In one of the most poignant moments a student asked via video, why she received a deportation order, challenging his assertion that they were only trying to deport criminals. The POTUS responded with administration talking points on the importance of securing borders and getting comprehensive immigration reform passed.

Then he fielded a tough question on the amount of money the U.S. spends on war compared to what it spends on education. He tiptoed around it, and said that the defense budget was built over many decades. He claimed that in his new budget, even with all the wars he is still committed to fighting, he was able to increase the overall education budget by ten percent. Balance, balance, he argued.

He then gave the usual billboard advice to parents on the importance of reading to your child and staying involved in school, and going to college. He also did more than his fair share of tooting his administration’s horn on his accomplishments on making college more affordable and such. He was clearly in campaign mode at times, and managed to crack a few jokes where he could.

But the atmosphere was punctured by a woman who spoke about her son who died as a result of bullying, who asked why did he not answer her letters and what we was planning on doing about it at a national scale. He said he was sorry to hear about it, and went on to tout what he was already doing about it.

Obama also went down the list of tech devices he owns–ipad, computer, blackberry–which led to the final question, delivered by another student, Diana Castillo, about access to technology.

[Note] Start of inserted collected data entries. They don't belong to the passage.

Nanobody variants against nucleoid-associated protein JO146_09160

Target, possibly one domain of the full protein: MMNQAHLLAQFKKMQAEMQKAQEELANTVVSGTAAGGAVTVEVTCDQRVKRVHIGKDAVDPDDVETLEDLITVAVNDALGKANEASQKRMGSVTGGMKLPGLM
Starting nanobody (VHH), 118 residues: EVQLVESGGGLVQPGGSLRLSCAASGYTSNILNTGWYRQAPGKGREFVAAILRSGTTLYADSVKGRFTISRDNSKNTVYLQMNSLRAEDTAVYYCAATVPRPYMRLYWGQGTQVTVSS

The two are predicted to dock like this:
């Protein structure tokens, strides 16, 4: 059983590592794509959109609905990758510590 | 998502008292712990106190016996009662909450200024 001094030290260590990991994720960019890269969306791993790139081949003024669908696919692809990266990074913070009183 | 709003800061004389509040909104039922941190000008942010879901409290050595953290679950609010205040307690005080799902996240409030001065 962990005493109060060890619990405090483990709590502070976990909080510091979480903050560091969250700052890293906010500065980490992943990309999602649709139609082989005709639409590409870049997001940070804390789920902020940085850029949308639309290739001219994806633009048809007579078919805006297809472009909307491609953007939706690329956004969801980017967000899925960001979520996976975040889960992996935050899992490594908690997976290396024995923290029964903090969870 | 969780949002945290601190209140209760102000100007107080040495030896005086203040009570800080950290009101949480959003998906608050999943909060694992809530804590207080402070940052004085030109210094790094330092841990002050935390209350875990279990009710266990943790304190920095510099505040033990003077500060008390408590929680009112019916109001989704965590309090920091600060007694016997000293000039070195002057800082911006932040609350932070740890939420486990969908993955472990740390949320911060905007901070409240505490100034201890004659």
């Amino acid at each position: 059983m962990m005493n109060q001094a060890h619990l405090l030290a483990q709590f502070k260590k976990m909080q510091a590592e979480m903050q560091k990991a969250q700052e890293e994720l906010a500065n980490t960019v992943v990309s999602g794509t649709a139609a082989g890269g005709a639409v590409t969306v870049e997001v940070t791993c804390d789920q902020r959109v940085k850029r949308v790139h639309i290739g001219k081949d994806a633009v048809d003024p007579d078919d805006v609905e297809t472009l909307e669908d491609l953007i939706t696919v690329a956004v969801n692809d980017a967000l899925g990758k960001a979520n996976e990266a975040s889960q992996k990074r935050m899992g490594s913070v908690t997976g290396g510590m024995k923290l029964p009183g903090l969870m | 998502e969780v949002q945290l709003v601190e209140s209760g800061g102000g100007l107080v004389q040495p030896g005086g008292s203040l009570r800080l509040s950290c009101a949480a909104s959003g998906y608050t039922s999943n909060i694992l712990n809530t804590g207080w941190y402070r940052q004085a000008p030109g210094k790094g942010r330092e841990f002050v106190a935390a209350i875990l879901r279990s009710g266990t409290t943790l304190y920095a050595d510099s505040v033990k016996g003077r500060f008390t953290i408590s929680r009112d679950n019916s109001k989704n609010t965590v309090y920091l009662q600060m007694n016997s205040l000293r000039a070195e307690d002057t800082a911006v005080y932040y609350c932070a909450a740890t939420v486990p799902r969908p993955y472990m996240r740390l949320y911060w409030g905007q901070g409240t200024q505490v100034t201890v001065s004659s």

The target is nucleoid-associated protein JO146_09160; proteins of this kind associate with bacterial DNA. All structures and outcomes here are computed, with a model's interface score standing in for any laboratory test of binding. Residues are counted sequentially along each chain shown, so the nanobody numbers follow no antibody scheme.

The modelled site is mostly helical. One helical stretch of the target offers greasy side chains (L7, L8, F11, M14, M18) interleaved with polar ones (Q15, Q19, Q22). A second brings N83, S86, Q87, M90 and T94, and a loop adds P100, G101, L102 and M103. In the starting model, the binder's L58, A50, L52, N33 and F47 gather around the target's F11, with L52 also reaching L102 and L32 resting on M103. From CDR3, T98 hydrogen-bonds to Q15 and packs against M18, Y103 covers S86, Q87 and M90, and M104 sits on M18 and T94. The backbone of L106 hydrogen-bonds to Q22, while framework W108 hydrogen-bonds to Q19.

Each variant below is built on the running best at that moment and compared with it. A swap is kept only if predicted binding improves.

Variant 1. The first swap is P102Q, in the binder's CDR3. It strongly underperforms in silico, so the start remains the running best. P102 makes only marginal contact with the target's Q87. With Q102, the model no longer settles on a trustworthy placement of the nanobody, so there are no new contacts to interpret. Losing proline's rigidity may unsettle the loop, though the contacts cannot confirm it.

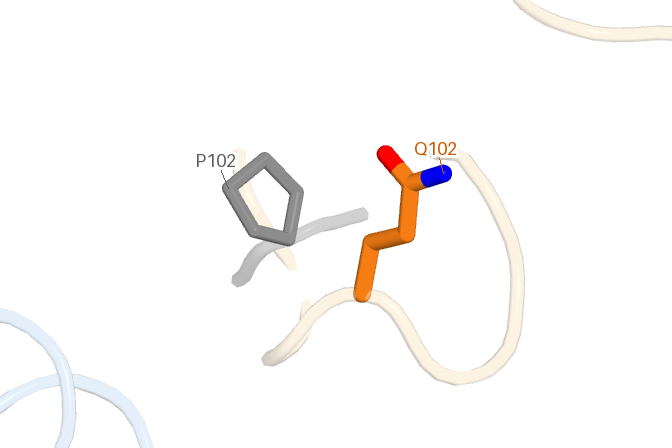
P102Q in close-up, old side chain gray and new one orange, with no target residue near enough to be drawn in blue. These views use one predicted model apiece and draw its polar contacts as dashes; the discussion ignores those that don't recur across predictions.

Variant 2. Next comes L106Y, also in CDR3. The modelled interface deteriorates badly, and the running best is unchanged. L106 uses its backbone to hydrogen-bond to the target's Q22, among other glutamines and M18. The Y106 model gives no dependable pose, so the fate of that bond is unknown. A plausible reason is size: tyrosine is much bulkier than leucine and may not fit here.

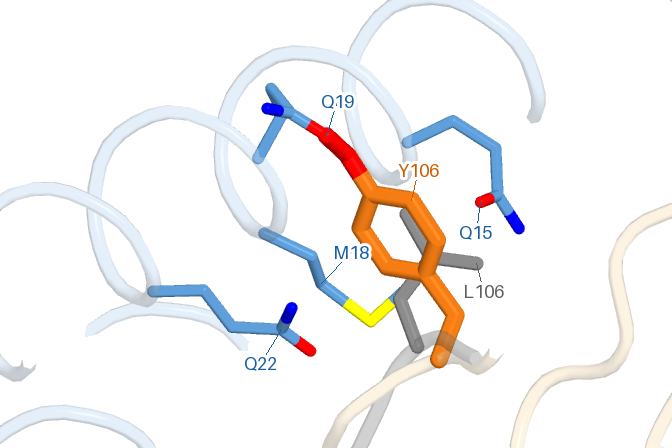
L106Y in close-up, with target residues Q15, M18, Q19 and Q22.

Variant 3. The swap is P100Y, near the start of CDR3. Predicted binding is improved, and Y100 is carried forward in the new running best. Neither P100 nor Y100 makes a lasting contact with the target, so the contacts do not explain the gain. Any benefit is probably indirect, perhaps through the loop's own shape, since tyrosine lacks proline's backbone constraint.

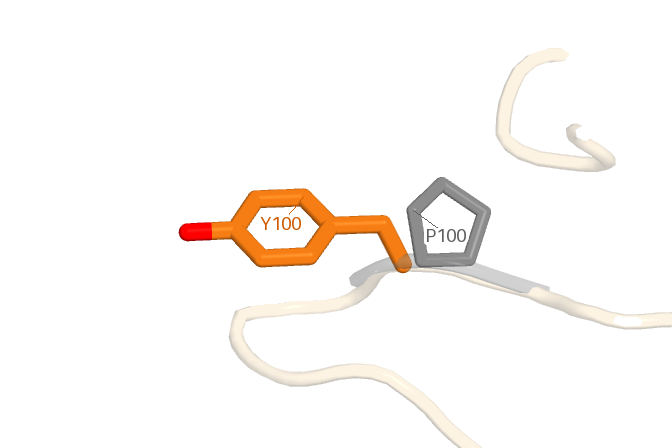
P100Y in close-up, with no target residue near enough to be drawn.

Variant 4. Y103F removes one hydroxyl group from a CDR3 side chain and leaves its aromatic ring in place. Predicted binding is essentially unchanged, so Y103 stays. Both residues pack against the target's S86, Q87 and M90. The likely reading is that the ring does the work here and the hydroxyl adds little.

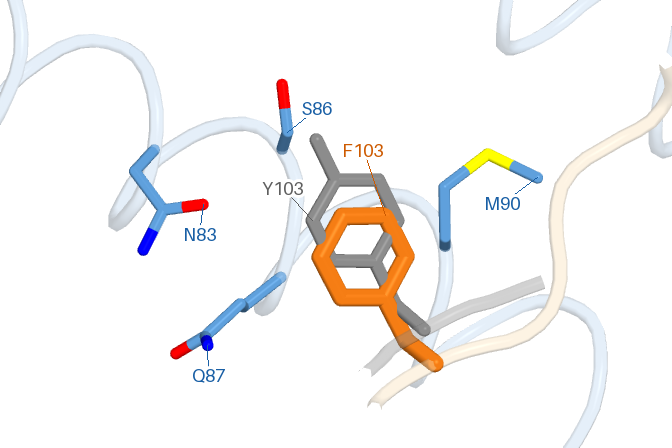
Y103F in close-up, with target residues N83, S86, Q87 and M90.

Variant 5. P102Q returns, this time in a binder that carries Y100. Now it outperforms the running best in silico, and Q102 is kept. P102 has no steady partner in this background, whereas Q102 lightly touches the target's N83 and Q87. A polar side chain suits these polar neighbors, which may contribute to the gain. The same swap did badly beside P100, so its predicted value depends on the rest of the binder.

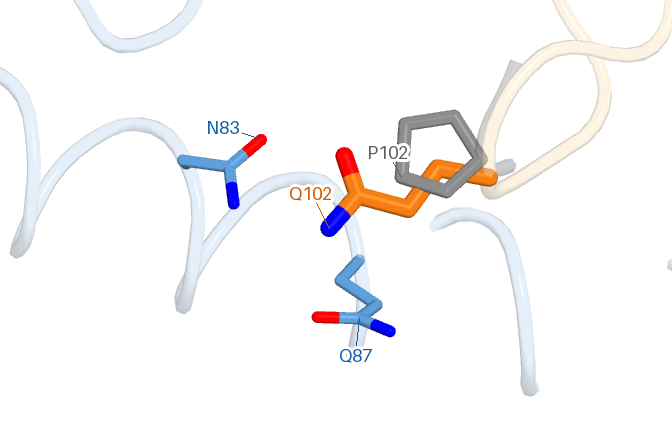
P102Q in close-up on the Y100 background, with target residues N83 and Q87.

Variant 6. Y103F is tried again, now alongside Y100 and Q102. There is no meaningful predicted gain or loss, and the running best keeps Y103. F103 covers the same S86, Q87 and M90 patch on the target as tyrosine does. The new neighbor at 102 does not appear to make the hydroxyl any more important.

Obama raced through the answer, but said “if” schools know how to use technology well, every student should have access to the computer. “Technology is not a magic bullet,” he said and added that

Another student challenged him on the amount of standardized tests, which he found excessive. Obama replied by saying that those tests are being used to punish students an schools too much, and that we needed a “less pressure-packed atmosphere” and that we should perhaps consider giving tests every few years. Obama and his Secretary of Education, Arne Duncan, have hinted such things in the past, but it was refreshing to hear him say that he doesn’t want students evaluated solely on standardized tests, and that education should not be focused on “teaching to the test”.

To what extent they are going to move on this given the sad state of the Congress is still to be seen, although signs are not hopeful–but not altogether hopeless either.